British vascular surgeon and inventor (1934–2020)

Roger Hanif Armour (19 August 1934 - 17 September 2020) was a British vascular surgeon and inventor of the lens-free ophthalmoscope.

==Life==
Roger Armour was born on 19 August 1934 in Murree in Northern India (subsequently in Pakistan). His father was a veterinary surgeon and his mother taught English.

He graduated MBBS from the King Edward Medical College, Lahore in 1956. He then settled in Britain, qualifying ChM, FRCSEd, FRCSEng, MRCP and DTM&H. After training posts in neurological surgery, cardiac and thoracic surgery, and ophthalmology he specialized in general and vascular surgery. He studied vascular and micro-vascular surgery at Nashville and Zurich respectively as Hamilton Bailey Prize-winner (1973–74). He was consultant surgeon in Birkenhead at St Catherine's Hospital and Birkenhead Children's Hospital, and in Wallasey (1969-1972), and then at the Lister Hospital, Stevenage (1972-1996).
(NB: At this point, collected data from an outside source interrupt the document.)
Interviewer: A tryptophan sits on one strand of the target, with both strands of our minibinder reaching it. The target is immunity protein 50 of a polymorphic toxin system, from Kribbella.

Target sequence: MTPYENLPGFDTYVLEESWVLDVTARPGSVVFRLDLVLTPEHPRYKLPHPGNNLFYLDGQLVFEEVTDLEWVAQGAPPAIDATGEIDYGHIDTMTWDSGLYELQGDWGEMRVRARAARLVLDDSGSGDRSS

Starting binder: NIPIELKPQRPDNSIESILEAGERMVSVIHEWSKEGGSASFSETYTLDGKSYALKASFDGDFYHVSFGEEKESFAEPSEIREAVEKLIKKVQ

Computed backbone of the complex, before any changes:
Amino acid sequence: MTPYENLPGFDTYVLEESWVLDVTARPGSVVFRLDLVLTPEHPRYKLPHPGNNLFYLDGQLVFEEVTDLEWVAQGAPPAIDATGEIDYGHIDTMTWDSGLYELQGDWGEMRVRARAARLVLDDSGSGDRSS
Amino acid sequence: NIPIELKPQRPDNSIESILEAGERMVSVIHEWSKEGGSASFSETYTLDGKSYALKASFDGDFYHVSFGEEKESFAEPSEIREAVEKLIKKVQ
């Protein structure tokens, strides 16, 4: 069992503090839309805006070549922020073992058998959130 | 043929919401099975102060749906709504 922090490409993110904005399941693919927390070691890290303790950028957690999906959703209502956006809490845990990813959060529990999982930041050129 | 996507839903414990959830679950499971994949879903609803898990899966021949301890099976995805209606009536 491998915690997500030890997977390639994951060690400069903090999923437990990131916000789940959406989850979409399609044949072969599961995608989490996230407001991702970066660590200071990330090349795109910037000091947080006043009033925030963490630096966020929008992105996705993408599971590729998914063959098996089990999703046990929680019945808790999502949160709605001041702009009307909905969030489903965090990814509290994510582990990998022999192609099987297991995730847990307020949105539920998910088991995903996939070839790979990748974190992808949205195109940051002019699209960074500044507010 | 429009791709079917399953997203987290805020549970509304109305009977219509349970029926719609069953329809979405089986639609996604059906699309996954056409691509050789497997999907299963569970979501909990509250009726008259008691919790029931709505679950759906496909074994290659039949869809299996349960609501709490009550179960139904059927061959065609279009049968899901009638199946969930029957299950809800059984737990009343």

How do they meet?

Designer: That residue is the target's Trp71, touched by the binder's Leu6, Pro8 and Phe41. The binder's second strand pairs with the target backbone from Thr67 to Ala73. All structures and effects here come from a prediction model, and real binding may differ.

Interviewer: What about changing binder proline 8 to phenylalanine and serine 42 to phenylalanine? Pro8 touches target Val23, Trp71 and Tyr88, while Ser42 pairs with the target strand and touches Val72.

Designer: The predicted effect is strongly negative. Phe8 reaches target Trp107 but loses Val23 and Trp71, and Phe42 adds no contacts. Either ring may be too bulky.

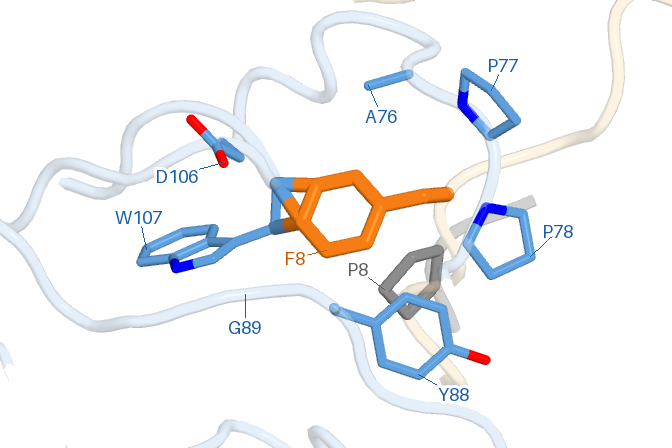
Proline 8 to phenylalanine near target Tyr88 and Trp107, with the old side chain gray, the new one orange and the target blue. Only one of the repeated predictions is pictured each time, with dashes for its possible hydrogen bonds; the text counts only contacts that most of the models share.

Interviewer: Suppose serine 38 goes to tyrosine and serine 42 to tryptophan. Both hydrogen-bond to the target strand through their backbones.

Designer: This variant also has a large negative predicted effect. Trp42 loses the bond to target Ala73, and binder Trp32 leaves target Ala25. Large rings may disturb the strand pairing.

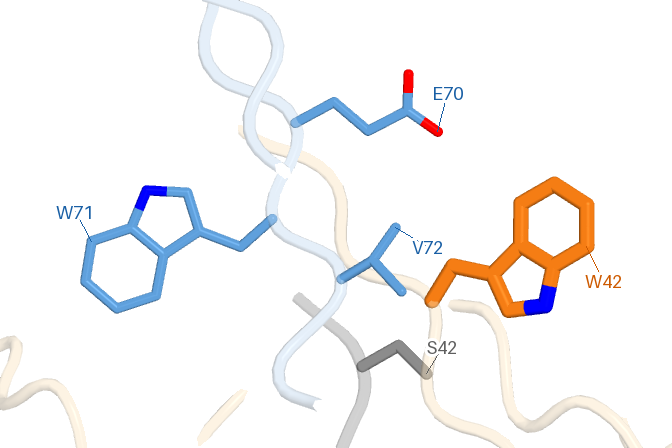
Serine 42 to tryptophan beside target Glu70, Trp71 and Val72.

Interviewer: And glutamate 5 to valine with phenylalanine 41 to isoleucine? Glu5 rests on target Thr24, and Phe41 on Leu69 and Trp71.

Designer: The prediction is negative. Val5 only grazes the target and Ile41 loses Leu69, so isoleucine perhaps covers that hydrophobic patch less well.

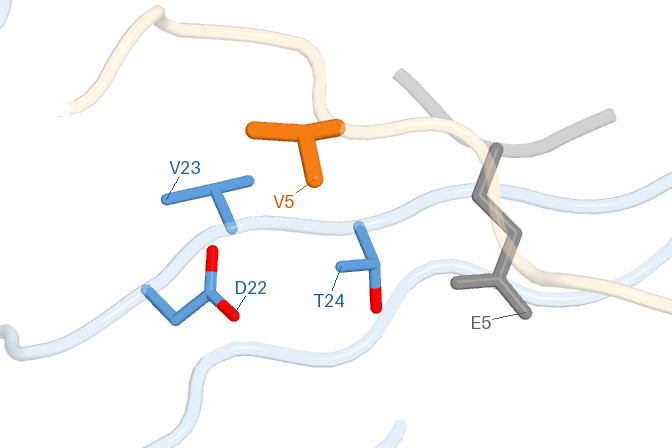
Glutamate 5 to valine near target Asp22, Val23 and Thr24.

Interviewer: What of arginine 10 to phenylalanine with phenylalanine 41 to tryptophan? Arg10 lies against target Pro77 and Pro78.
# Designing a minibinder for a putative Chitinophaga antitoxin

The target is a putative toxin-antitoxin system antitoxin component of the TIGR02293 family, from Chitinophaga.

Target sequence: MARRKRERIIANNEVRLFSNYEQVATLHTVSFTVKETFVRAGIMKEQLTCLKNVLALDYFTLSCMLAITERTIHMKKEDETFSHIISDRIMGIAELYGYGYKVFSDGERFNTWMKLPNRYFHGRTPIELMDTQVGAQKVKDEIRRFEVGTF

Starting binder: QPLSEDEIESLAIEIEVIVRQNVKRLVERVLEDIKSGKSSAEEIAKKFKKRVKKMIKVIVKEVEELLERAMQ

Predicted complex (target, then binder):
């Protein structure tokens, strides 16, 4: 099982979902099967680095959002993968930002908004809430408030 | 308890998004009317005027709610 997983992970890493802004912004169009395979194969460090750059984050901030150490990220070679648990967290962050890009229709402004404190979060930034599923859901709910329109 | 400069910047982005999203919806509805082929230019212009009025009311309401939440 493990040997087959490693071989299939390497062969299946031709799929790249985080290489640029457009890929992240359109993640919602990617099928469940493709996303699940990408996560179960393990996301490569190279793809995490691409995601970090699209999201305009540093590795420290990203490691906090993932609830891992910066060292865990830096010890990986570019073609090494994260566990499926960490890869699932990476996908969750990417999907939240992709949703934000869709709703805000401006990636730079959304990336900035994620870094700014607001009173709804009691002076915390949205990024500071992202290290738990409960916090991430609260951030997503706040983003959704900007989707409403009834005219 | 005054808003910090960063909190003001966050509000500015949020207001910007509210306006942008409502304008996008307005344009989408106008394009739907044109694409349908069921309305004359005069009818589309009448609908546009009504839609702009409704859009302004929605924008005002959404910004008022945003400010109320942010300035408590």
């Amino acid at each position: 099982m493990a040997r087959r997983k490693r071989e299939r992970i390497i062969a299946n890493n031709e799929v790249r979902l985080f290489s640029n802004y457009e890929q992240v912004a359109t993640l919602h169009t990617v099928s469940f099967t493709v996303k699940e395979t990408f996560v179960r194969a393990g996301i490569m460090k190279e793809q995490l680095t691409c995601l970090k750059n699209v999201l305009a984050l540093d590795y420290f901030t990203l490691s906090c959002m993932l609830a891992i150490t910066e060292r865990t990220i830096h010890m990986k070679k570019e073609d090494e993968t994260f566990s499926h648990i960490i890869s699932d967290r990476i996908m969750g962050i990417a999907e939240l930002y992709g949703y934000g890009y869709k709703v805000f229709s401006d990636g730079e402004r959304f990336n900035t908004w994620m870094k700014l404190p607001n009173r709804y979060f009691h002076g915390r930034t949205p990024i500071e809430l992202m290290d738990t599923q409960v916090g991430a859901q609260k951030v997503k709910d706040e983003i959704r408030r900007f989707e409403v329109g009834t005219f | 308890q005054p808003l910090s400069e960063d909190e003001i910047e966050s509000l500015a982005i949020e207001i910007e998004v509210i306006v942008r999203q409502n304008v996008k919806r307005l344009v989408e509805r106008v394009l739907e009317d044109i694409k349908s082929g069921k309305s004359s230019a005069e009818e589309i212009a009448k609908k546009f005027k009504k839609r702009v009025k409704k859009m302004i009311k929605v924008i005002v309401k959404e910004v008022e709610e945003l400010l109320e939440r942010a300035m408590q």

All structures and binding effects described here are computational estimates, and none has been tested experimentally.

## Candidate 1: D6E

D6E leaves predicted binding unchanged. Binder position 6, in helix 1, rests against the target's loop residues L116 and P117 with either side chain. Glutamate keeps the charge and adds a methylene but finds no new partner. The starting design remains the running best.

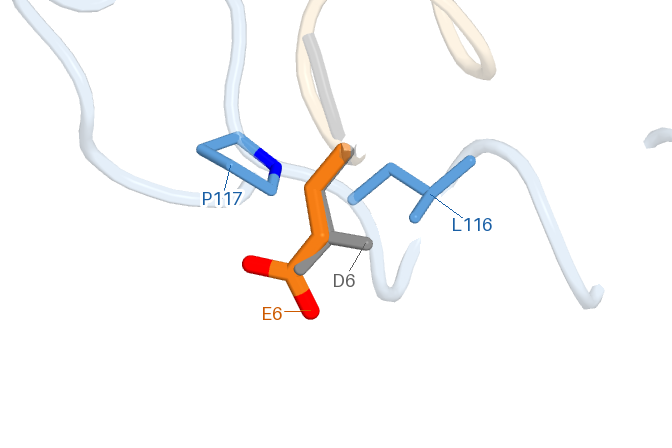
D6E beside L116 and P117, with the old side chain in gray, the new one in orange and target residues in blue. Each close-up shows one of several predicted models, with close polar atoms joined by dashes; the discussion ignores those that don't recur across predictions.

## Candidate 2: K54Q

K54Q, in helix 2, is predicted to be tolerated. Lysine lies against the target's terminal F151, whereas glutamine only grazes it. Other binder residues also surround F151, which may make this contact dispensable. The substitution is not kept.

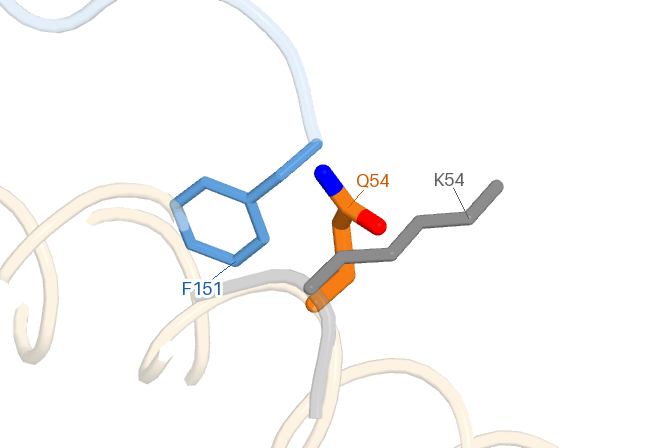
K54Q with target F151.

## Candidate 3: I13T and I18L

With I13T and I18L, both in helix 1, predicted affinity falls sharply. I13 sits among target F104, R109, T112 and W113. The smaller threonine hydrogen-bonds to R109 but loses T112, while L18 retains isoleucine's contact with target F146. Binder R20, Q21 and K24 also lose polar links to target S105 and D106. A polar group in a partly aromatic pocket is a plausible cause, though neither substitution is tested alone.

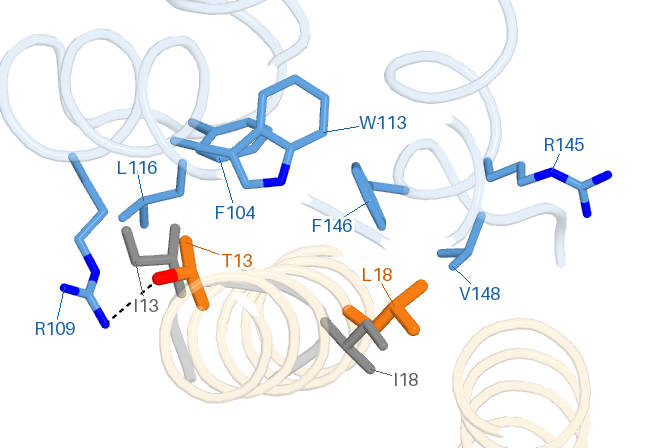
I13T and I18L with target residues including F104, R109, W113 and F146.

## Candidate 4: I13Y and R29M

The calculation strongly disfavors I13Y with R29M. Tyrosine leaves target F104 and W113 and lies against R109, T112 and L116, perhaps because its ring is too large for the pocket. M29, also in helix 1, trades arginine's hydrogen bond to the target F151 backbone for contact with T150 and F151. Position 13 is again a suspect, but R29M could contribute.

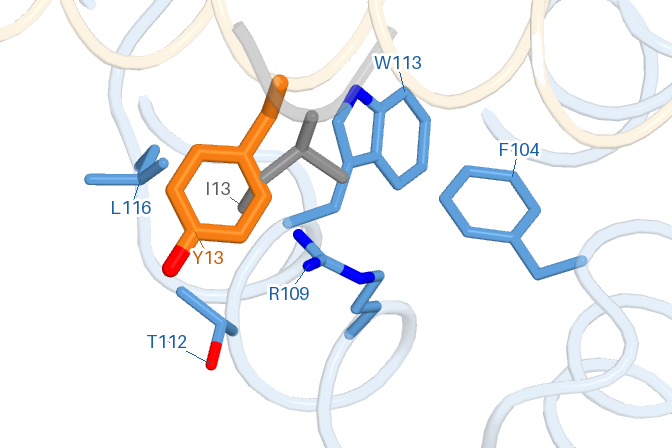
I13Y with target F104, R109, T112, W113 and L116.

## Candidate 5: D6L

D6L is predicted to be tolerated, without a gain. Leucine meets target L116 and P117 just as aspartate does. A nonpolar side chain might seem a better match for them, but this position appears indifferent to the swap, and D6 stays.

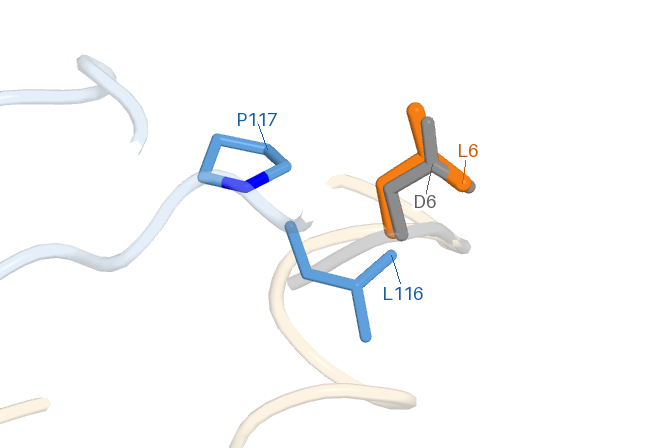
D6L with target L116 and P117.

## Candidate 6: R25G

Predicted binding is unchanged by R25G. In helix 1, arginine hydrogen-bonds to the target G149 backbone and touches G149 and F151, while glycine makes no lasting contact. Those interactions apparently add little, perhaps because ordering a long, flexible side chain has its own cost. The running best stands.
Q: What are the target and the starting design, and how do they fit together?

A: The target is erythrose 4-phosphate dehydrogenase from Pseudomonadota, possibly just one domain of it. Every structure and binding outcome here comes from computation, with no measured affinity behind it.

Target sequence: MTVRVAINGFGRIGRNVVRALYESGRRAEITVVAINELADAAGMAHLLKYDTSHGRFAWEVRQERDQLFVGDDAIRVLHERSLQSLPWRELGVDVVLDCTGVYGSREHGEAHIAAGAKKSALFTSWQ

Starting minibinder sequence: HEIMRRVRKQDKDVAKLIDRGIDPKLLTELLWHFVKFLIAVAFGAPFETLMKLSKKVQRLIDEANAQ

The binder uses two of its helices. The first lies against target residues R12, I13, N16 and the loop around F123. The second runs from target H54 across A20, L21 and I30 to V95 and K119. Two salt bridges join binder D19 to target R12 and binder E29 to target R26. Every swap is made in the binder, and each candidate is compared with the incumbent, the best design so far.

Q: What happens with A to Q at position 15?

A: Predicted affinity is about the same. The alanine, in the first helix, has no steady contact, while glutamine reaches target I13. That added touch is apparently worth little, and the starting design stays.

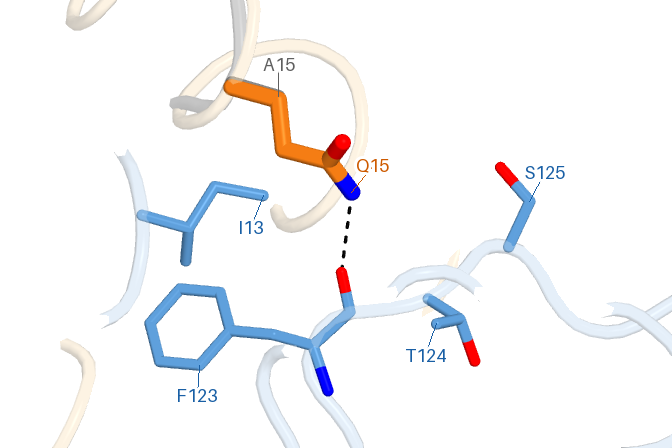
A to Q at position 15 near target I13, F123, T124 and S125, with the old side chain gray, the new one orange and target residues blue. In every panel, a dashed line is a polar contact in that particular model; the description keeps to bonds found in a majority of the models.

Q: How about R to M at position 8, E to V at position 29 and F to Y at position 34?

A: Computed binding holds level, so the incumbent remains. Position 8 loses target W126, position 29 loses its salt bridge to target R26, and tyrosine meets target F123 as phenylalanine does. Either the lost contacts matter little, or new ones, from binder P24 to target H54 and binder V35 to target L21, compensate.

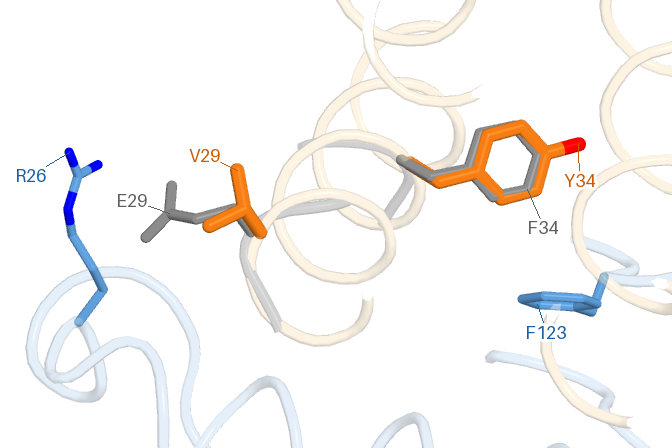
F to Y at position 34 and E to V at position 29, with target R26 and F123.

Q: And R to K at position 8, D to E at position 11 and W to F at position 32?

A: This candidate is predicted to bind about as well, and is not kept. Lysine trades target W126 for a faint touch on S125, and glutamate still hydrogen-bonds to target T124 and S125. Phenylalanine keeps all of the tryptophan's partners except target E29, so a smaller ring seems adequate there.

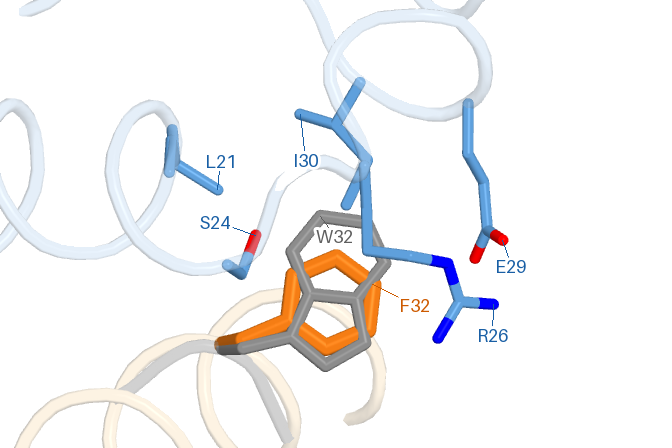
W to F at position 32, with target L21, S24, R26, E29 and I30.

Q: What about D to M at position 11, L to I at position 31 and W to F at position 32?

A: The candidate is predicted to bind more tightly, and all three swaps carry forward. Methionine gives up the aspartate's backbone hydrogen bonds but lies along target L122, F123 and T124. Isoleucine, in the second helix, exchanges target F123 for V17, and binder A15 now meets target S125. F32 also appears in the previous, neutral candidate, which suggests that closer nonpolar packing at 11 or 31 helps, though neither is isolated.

Armour lived in Hitchin, Hertfordshire with his wife Gillian. He has three children: Jasmin, Sara and Steven. His brother, David S. Ahmed, was consultant surgeon and Vice President of Medical Services, Regina Qu'Appelle Health Region, Canada.

==Ophthalmoscope==
After retiring Armour made a lens-free direct ophthalmoscope. Armour was made FRCP London in 2018.